Lepore’s path to empowerment was fortuitous. After quitting her secretarial position, she went to grad school—first at the University of Michigan, where she received her master’s degree, and then at Yale’s American Studies program, the same program that turned out Tom Wolfe in 1957. (Wolfe once described it as “the worst part of the worst Antonioni movie you ever saw.”) Lepore was perhaps better suited for the part. She found a microhistorian mentor in professor emeritus John Demos and met her collaborator (and co-conspirator) Jane Kamensky. But still, as she said in an interview, “All I ever wanted to do was figure people out. In graduate school, that looked like a liability, and I took note.” But Lepore is not a normal exception; she is an exceptional exception. She turned a liability into her biggest asset, and her success shows that the stories of history—exuberant with rich scenes and characters resplendent in all their quirks—sell like flax seed in America. Readers want to know history. But we also want to feel it. The question is, will we feel it as she intends it to be felt, and will we know what to make of those feelings and how to act next?

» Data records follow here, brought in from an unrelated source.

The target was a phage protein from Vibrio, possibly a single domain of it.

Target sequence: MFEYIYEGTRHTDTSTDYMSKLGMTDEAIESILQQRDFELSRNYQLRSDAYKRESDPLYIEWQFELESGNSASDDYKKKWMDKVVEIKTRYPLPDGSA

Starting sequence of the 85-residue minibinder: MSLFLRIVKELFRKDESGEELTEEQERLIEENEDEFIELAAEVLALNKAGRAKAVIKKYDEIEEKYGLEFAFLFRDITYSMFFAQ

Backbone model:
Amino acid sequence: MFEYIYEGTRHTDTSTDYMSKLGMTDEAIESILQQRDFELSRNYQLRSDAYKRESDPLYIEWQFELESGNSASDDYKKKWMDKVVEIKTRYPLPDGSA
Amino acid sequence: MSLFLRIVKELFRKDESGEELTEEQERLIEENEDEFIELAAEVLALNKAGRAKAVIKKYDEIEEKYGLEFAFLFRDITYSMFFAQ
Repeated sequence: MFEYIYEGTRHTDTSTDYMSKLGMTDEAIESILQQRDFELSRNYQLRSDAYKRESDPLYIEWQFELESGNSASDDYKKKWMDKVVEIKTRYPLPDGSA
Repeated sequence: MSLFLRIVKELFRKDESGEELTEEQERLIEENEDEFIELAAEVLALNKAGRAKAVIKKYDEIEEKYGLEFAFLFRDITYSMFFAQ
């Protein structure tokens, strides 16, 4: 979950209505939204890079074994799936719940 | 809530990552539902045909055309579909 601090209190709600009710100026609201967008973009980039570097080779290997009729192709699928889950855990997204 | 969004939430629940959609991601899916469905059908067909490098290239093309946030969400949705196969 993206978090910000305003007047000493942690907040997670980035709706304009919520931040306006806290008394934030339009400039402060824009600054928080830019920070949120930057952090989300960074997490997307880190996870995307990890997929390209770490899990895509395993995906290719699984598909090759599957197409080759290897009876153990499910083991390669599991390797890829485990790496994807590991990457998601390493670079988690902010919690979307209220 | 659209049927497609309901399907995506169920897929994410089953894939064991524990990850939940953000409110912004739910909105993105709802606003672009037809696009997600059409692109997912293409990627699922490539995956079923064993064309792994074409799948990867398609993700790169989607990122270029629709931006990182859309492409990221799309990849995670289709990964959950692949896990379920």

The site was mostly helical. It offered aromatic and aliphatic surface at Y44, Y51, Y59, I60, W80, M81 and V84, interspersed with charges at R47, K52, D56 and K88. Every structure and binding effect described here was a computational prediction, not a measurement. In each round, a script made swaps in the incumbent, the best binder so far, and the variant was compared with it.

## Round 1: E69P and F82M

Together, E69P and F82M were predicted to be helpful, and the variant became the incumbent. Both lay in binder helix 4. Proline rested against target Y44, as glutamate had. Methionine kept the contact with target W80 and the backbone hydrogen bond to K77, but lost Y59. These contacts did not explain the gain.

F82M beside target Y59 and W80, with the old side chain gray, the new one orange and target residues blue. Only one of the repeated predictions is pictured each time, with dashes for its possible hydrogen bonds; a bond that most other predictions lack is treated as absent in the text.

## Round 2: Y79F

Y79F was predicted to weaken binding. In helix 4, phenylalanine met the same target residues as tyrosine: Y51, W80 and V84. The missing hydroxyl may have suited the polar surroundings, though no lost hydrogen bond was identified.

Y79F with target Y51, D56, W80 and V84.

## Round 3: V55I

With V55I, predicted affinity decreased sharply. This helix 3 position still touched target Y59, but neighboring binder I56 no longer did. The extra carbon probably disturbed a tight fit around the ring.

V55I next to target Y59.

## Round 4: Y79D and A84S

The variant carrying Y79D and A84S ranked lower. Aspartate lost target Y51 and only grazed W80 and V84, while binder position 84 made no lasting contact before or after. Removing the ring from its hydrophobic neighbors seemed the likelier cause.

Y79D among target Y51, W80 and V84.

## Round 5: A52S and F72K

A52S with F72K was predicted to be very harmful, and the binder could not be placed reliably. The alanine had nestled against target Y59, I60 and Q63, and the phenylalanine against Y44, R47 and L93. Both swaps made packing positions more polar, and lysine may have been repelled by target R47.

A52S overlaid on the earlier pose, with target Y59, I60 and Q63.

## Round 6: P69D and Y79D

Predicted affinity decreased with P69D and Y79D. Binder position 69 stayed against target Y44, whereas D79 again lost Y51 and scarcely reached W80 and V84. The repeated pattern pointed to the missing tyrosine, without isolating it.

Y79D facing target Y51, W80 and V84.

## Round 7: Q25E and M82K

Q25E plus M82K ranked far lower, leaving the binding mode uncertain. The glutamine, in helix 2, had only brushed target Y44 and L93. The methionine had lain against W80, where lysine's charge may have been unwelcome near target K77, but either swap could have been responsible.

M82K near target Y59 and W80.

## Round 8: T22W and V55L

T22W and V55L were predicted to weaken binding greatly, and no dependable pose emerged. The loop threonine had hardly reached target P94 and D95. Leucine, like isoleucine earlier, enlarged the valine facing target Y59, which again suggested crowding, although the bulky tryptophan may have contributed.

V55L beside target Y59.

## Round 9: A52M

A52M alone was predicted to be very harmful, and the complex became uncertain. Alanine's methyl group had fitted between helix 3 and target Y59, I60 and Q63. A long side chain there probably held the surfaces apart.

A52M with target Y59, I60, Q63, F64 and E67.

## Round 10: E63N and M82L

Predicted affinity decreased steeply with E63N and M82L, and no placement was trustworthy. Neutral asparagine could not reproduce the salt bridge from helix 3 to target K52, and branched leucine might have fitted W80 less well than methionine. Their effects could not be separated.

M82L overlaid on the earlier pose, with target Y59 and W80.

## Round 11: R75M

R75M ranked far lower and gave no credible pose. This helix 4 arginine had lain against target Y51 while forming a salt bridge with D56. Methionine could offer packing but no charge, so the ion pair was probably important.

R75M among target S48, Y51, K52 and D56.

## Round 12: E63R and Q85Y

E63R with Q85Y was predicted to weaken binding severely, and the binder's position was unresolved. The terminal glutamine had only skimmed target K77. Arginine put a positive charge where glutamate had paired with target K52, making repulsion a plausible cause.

Francesca Mari is an associate editor at Texas Monthly and has written for, among others, the New Republic, the New York Times Book Review, and the Paris Review Daily.

Corrections: an earlier version of this piece claimed Lepore won an army scholarship; she was actually a participant in the U.S. Air Force ROTC.

Jared Sparks was entrusted with George Washington’s papers in 1827, not 1927, and published The Writings of Washington in 1837, not 1937.